Yeah, it is strange.... everyone has different sexual needs, and that needs to be acknowledged, and I think you do most definitely. I think just need to work through the feelings and what makes live web cams different to normal online porn for you. At the end of the day, just because it is live, doesn't really make a lot of sense for it to be different to any other porn. It isn't as if they are sitting there chatting about the weather, or other going on's in their life. The main thing is sexual gratification and reducing the sexual urge. I just think that has been missed in the communications between yourself and DP. Would you sit down and watch it with him? Although, most probably most of these types of live cams are females only, which doesn't help things, but if it was a couple, would you sit and watch it?

buzzskeleton · 21/10/2011 23:13

It doesn't really matter what anyone else thinks is crossing the line - for the OP, crossing the line was her dp video-camming. Didn't mind him watching, did mind him interacting. That's her prerogative.
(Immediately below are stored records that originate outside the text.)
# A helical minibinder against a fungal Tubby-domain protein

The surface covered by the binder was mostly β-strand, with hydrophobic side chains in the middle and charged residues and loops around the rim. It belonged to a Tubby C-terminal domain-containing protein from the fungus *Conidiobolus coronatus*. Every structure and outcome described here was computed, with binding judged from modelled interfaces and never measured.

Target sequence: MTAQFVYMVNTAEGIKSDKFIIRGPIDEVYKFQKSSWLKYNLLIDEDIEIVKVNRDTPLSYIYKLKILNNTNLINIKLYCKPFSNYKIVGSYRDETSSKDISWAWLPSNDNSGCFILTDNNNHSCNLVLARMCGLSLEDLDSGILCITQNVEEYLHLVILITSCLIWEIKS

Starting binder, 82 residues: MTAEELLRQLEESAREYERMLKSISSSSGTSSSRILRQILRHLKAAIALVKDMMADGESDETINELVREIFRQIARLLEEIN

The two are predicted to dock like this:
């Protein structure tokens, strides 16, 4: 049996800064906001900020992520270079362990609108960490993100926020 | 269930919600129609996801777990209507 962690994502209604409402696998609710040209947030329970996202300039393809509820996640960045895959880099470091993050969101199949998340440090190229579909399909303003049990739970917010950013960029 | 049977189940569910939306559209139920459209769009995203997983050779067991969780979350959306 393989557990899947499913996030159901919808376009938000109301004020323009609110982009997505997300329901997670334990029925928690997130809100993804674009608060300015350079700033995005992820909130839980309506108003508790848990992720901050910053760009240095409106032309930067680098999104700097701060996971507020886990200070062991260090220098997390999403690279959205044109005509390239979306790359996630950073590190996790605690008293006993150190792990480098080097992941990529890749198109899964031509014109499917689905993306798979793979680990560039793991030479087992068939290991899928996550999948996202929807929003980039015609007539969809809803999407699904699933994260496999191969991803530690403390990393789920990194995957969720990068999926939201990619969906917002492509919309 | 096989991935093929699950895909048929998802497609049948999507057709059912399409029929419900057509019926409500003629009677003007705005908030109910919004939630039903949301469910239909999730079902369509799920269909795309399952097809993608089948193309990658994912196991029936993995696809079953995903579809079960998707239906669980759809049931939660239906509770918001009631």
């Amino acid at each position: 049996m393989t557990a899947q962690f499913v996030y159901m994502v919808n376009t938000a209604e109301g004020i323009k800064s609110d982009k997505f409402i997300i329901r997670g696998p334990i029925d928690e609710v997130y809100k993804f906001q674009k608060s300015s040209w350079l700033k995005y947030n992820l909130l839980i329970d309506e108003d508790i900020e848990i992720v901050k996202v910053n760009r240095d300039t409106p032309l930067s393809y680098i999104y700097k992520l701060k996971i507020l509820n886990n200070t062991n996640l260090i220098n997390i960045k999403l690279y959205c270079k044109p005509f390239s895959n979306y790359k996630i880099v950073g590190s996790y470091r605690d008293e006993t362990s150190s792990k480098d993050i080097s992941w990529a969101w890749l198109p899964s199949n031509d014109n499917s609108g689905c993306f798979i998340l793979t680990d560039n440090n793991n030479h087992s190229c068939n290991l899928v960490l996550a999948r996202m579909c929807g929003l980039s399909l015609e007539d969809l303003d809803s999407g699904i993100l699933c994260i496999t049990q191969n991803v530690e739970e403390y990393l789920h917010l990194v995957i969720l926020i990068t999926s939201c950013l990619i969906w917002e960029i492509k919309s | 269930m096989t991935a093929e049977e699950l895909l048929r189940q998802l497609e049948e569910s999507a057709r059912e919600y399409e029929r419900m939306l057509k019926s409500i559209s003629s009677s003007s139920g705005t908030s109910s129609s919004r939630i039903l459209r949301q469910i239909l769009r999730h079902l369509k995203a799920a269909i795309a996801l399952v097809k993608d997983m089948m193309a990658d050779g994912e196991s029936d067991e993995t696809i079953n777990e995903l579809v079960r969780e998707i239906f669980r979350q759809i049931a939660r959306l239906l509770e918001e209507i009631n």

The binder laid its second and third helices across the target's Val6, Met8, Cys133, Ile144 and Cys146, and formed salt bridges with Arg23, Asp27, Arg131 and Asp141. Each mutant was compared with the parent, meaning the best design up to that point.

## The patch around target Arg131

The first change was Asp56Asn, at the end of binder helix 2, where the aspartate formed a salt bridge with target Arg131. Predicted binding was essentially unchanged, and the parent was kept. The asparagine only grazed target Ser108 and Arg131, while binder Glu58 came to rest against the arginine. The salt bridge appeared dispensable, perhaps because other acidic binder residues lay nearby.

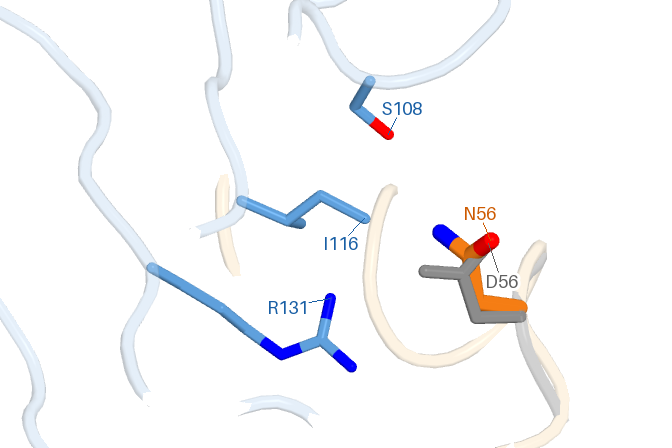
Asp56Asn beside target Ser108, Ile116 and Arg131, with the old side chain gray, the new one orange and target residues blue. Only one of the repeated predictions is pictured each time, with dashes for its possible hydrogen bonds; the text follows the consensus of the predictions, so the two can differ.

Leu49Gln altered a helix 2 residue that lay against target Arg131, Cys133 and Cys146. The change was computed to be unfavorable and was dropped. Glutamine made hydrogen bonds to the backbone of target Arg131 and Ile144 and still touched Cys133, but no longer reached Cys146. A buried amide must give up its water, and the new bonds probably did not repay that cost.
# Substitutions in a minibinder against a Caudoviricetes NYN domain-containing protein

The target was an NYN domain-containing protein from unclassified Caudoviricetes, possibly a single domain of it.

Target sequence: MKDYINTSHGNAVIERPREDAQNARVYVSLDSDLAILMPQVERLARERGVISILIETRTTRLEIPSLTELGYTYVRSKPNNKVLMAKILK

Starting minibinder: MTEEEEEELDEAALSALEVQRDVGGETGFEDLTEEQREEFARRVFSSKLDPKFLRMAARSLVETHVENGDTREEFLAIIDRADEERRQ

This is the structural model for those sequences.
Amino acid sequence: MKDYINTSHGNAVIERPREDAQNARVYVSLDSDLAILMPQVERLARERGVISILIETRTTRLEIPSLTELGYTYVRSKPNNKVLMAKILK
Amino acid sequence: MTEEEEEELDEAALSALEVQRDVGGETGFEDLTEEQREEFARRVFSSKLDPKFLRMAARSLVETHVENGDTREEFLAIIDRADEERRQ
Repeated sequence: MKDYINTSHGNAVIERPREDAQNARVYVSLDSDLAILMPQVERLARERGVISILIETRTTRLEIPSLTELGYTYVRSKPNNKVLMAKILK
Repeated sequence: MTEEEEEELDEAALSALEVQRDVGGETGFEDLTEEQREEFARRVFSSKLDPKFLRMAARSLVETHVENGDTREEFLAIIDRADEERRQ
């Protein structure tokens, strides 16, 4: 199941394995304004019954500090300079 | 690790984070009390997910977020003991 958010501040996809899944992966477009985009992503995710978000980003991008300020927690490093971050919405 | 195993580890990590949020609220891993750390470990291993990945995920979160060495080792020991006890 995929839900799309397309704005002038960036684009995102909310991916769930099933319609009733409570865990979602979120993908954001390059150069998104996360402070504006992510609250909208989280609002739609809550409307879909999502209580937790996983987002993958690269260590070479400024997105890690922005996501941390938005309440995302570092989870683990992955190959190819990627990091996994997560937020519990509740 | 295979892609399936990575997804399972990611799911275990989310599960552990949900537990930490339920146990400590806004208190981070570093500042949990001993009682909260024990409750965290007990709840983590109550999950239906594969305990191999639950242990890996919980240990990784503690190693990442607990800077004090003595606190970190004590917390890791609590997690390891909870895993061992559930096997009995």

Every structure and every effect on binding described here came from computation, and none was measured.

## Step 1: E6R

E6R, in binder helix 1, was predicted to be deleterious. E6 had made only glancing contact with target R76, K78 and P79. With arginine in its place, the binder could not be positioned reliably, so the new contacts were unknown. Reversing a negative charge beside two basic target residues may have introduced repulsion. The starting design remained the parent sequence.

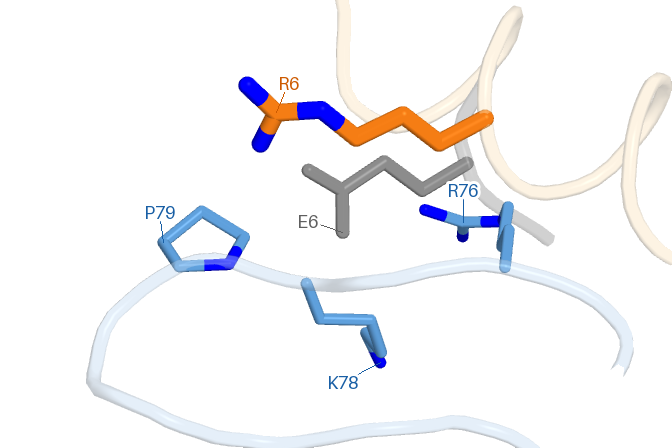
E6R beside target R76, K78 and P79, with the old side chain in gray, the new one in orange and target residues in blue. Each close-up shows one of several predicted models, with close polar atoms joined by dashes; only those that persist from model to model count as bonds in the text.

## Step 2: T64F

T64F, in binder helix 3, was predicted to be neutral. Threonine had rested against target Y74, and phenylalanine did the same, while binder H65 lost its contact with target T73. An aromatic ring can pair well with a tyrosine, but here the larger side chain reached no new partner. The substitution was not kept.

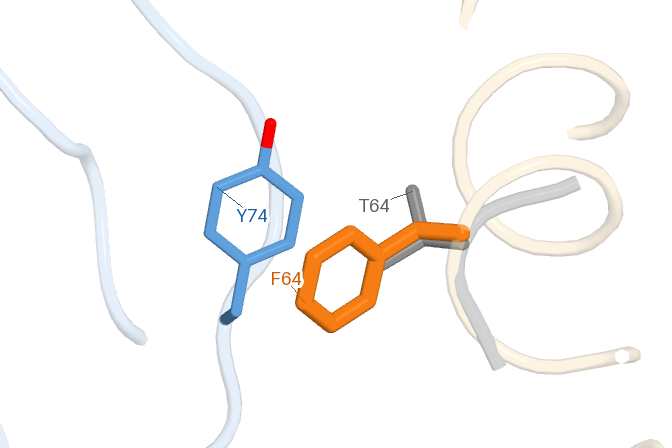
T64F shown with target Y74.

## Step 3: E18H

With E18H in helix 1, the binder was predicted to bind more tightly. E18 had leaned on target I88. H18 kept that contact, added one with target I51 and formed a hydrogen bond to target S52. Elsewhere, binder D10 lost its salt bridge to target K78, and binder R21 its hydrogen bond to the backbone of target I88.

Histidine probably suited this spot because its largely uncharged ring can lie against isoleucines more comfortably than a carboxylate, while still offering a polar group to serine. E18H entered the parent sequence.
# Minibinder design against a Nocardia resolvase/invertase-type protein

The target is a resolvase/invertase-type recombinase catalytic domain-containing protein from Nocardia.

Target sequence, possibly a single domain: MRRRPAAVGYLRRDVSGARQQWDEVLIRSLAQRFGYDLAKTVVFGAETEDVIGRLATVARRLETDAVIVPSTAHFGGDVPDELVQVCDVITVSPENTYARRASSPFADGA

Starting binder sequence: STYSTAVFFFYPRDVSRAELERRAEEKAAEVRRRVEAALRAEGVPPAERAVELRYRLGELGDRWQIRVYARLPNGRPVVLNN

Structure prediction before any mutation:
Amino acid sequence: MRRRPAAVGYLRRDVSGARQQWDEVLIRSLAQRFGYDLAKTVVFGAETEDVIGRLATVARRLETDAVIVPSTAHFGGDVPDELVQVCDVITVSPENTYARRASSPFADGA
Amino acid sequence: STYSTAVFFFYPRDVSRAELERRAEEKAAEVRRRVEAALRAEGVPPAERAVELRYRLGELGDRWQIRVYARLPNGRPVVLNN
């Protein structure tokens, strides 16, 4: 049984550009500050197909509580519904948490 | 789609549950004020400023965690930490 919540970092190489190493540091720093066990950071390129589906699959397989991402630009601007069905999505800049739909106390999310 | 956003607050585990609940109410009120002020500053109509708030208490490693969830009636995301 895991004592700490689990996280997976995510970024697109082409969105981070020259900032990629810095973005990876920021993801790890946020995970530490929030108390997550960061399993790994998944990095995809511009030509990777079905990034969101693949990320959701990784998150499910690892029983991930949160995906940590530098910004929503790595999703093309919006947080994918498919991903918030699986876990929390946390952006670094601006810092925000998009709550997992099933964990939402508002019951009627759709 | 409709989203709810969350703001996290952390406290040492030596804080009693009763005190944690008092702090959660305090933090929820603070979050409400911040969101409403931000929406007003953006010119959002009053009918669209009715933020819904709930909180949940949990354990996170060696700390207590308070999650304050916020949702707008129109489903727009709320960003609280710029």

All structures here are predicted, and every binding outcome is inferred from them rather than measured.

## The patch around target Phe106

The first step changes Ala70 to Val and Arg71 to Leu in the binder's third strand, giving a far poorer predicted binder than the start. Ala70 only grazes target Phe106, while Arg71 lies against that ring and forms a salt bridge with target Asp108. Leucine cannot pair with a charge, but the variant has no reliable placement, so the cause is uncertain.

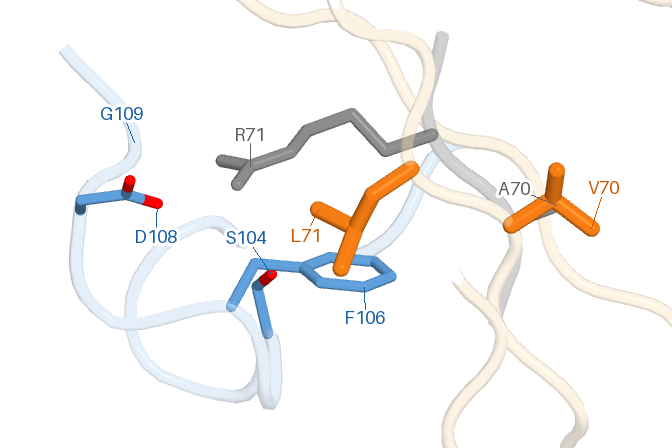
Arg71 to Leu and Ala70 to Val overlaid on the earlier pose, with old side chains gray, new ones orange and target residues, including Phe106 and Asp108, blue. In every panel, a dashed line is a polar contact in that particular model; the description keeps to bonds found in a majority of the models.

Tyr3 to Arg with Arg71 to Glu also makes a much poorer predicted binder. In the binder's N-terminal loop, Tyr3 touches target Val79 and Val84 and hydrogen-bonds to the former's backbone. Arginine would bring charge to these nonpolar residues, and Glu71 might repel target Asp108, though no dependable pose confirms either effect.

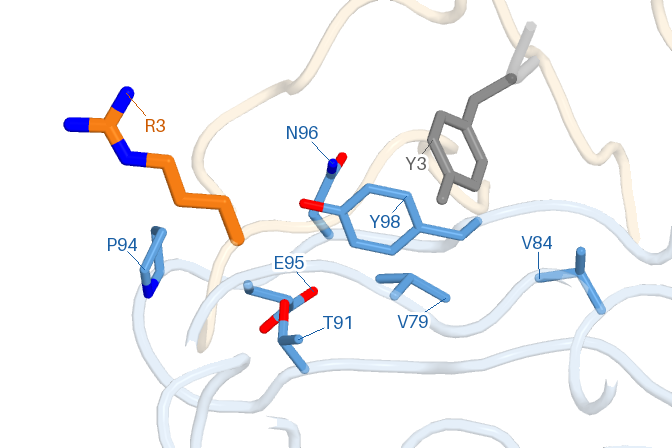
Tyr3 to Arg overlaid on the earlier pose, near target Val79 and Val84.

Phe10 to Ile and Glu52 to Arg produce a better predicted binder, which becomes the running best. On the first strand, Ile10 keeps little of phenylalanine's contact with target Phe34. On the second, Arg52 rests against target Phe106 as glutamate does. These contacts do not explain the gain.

Your deal-breakers may be different, but she gets to decide what she is willing to put up with.

AnyPhantomFucker · 21/10/2011 23:23

OP, don't let the porn pologists try and convince you that you are over reacting

you are not

your feelings are perfectly valid, and I for one admire your stance on this

I expect a man like this, with such poor impulse-control, would escalate his skanky behaviour...best you get out now before he leaves this stuff around for dc to find

or starts arranging to meet "like minded" types for "stress relief" while you hold the family together

some women will settle for that

don't be one of them

AnyPhantomFucker · 21/10/2011 23:23

apologists

Bobits · 21/10/2011 23:31

aus, i get what your saying.
I think i was hurt because he seemed to withdraw from our relationship emotionally and barely any kisses or cuddles and go off sex when i got a noticibly growing baby bump. I felt hurt because he didn't worry that my needs weren't being fulfilled. I was just to do without because he found it ackward.
I suppose it just felt he viewed me as a womb and a pair of mammary glands, instead of somewhere warm and wet. I know thats a horrible way of putting it but thats how it felt.

confidence - i think ppl watch porn because it gets them off, not because they don't feel rejected by who or what they are watching.